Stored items
◆ ◆ ◆ ◆ ◆ ◆ ◆

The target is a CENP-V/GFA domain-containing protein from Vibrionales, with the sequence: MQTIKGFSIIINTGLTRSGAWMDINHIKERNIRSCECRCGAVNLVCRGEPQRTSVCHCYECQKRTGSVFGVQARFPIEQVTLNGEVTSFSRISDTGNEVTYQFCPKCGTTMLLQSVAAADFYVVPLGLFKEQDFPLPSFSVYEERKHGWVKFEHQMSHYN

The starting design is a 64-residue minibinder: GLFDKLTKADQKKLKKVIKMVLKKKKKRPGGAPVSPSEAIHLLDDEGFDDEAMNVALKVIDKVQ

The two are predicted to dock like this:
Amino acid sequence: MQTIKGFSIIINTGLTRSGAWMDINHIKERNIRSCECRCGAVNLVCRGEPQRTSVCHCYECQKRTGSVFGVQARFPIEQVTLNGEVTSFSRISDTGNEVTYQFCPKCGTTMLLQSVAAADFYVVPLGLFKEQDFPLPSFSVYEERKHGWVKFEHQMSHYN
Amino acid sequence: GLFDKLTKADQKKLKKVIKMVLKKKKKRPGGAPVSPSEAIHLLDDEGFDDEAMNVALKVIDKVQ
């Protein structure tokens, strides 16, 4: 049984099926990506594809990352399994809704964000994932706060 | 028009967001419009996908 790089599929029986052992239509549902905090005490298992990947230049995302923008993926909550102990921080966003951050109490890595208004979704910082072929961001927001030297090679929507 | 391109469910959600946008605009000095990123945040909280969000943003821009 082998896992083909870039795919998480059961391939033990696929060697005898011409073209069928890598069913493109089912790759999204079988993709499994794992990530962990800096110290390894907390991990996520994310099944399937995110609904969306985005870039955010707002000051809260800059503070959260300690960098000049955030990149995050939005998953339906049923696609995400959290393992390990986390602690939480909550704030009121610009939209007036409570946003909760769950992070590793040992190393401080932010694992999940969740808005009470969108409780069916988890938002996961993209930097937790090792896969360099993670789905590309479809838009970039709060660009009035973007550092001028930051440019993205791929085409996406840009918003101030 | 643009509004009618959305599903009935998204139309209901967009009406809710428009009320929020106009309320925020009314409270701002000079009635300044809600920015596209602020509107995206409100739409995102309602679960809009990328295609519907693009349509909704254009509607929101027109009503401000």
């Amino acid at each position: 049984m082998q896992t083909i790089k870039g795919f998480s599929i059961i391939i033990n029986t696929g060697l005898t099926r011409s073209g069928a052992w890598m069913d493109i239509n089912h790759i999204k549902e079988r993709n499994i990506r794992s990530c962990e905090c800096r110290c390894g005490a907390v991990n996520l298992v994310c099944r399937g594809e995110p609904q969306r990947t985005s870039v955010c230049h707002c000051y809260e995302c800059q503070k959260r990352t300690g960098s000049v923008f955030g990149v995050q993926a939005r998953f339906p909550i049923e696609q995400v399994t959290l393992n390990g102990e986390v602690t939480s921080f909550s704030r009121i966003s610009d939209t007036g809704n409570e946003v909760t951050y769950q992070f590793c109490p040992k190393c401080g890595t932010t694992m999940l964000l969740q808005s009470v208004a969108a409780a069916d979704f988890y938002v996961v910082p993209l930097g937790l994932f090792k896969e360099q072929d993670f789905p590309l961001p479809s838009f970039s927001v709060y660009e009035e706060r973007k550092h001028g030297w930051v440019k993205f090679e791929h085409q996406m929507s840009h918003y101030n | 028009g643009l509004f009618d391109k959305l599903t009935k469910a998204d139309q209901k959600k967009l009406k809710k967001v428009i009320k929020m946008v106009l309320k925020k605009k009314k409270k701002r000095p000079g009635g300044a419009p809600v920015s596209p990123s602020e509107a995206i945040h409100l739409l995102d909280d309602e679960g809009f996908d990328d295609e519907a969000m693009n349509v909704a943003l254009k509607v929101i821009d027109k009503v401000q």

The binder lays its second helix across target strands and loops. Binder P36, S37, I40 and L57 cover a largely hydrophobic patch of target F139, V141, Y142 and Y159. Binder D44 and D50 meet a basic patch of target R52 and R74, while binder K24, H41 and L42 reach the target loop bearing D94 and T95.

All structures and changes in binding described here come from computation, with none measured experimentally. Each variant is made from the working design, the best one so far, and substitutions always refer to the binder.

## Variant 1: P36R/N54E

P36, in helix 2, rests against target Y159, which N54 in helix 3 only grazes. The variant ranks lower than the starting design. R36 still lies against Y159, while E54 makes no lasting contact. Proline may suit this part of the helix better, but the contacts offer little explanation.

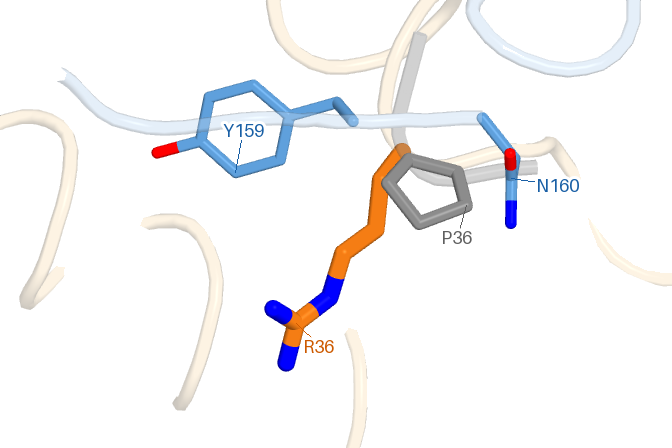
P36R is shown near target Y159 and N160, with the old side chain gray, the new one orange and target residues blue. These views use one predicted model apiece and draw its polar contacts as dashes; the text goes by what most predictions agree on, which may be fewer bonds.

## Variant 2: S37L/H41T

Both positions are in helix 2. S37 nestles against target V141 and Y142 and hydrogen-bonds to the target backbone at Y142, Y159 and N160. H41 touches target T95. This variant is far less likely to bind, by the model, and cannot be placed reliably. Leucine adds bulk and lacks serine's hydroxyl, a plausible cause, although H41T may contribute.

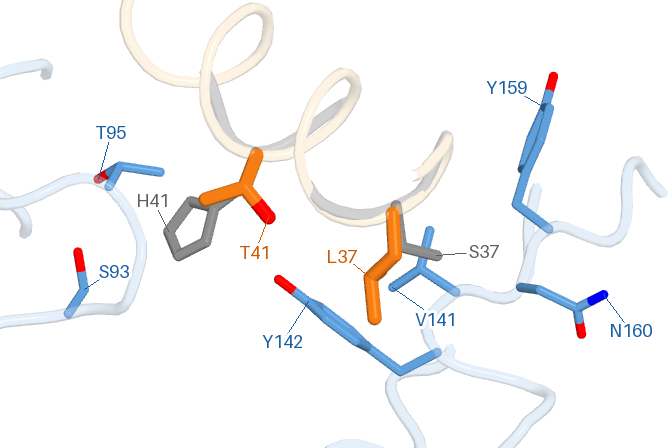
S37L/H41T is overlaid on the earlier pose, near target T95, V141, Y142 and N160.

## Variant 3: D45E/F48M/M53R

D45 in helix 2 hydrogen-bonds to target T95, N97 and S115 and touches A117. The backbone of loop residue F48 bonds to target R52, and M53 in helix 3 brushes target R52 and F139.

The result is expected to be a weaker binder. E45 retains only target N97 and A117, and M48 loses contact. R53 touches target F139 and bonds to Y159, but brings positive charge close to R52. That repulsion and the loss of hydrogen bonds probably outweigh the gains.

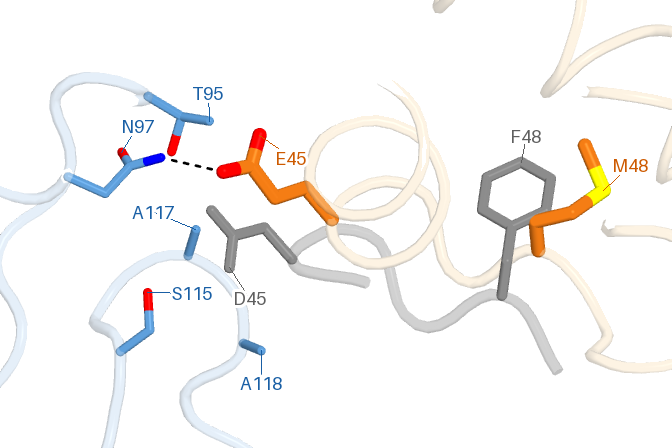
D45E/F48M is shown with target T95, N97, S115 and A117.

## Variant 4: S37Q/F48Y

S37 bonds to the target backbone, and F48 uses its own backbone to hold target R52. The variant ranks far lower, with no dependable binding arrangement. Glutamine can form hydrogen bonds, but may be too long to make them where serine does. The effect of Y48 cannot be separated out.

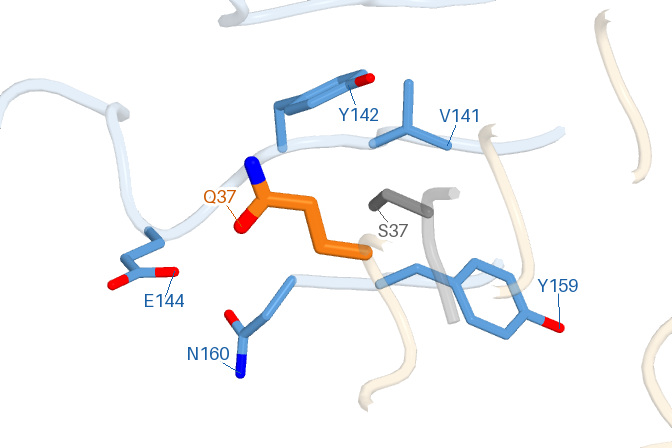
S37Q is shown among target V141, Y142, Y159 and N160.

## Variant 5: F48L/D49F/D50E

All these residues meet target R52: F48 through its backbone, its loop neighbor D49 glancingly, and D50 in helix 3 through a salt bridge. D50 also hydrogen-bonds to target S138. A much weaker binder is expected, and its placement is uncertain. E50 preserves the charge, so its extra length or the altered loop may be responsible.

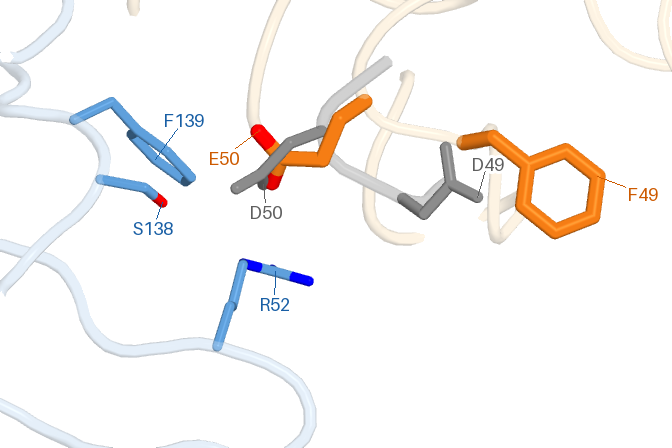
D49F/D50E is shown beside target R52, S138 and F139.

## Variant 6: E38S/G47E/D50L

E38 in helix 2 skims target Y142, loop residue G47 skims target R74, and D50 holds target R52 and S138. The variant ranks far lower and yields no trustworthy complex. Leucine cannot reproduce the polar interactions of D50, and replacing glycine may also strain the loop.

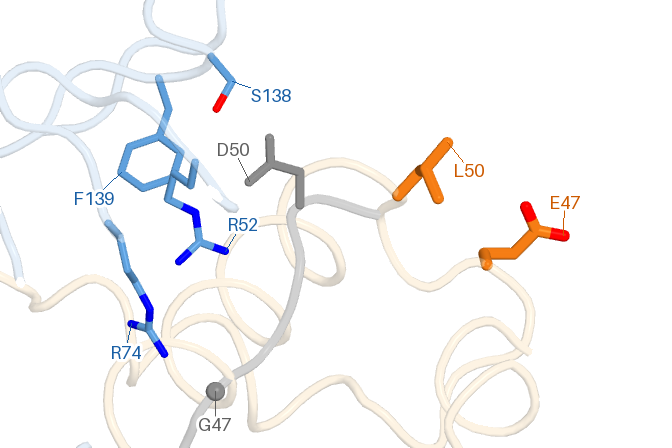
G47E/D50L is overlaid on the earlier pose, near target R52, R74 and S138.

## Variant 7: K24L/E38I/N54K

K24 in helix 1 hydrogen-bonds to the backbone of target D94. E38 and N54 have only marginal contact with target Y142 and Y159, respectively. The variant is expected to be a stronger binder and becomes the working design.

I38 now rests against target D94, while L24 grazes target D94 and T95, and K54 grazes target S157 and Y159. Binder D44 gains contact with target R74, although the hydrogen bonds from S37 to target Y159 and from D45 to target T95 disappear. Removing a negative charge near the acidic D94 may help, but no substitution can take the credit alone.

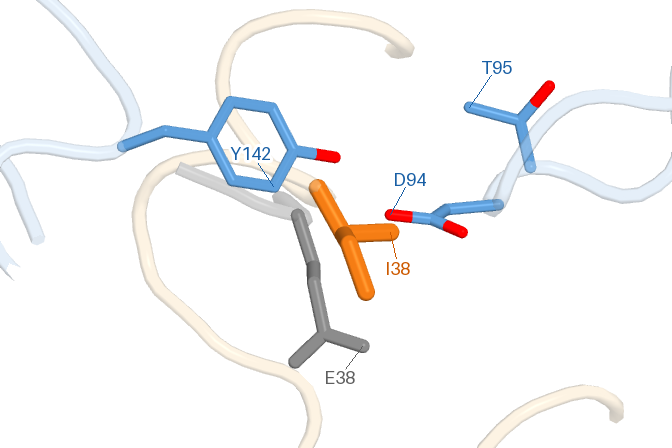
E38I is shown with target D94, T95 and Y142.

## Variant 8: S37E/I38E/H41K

◆ ◆ ◆ ◆ ◆ ◆ ◆

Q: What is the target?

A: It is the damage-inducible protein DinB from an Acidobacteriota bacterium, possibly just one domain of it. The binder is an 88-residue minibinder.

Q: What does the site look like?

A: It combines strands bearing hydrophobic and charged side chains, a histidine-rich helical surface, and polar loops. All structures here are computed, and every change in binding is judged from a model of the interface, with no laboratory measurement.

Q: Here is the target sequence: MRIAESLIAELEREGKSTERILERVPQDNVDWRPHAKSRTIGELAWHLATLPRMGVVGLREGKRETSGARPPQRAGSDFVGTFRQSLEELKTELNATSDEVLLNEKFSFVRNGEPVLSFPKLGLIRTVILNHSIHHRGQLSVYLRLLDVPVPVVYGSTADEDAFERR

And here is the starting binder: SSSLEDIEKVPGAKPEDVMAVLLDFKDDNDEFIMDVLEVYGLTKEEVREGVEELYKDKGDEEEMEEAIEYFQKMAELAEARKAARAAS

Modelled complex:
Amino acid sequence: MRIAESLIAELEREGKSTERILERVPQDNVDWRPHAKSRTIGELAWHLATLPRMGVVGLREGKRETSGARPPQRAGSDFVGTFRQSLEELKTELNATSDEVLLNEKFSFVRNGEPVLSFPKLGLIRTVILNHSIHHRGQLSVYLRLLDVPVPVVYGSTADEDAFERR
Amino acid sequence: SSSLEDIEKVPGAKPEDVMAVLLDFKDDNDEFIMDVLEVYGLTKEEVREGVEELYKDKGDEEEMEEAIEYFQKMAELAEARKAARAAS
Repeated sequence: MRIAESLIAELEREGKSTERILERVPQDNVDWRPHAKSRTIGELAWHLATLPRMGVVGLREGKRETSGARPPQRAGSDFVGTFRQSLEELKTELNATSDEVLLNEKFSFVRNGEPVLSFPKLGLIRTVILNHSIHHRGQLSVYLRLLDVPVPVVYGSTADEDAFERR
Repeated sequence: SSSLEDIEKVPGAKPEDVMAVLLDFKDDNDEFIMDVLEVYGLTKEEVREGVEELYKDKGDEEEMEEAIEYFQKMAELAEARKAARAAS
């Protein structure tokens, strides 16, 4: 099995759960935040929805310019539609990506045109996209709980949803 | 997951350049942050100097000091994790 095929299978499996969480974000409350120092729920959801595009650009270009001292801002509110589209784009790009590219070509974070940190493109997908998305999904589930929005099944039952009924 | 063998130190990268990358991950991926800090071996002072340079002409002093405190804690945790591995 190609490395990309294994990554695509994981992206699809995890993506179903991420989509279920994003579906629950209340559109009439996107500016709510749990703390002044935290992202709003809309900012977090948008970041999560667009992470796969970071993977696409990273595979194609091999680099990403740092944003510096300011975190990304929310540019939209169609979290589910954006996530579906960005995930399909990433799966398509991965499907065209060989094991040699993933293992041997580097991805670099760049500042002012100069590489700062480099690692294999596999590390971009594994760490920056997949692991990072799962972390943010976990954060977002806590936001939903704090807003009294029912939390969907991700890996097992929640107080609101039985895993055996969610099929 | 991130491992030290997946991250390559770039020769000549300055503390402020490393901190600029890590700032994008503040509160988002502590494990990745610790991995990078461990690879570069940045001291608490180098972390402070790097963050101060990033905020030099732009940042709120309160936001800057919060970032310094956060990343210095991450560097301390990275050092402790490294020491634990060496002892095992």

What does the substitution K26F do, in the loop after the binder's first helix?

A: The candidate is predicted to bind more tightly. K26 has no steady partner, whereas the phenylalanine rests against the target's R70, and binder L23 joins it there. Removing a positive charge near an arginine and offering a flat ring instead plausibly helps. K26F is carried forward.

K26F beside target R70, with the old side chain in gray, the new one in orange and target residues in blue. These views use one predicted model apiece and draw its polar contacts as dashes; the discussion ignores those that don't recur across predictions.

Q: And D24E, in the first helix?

◆ ◆ ◆ ◆ ◆ ◆ ◆

Starting at the line containing "Both positions are" and stopping at the line containing "G47E/D50L is overlaid", output every line above exactly, both ends included, with pictures omitted.

Both positions are in helix 2. S37 nestles against target V141 and Y142 and hydrogen-bonds to the target backbone at Y142, Y159 and N160. H41 touches target T95. This variant is far less likely to bind, by the model, and cannot be placed reliably. Leucine adds bulk and lacks serine's hydroxyl, a plausible cause, although H41T may contribute.

S37L/H41T is overlaid on the earlier pose, near target T95, V141, Y142 and N160.

## Variant 3: D45E/F48M/M53R

D45 in helix 2 hydrogen-bonds to target T95, N97 and S115 and touches A117. The backbone of loop residue F48 bonds to target R52, and M53 in helix 3 brushes target R52 and F139.

The result is expected to be a weaker binder. E45 retains only target N97 and A117, and M48 loses contact. R53 touches target F139 and bonds to Y159, but brings positive charge close to R52. That repulsion and the loss of hydrogen bonds probably outweigh the gains.

D45E/F48M is shown with target T95, N97, S115 and A117.

## Variant 4: S37Q/F48Y

S37 bonds to the target backbone, and F48 uses its own backbone to hold target R52. The variant ranks far lower, with no dependable binding arrangement. Glutamine can form hydrogen bonds, but may be too long to make them where serine does. The effect of Y48 cannot be separated out.

S37Q is shown among target V141, Y142, Y159 and N160.

## Variant 5: F48L/D49F/D50E

All these residues meet target R52: F48 through its backbone, its loop neighbor D49 glancingly, and D50 in helix 3 through a salt bridge. D50 also hydrogen-bonds to target S138. A much weaker binder is expected, and its placement is uncertain. E50 preserves the charge, so its extra length or the altered loop may be responsible.

D49F/D50E is shown beside target R52, S138 and F139.

## Variant 6: E38S/G47E/D50L

E38 in helix 2 skims target Y142, loop residue G47 skims target R74, and D50 holds target R52 and S138. The variant ranks far lower and yields no trustworthy complex. Leucine cannot reproduce the polar interactions of D50, and replacing glycine may also strain the loop.

G47E/D50L is overlaid on the earlier pose, near target R52, R74 and S138.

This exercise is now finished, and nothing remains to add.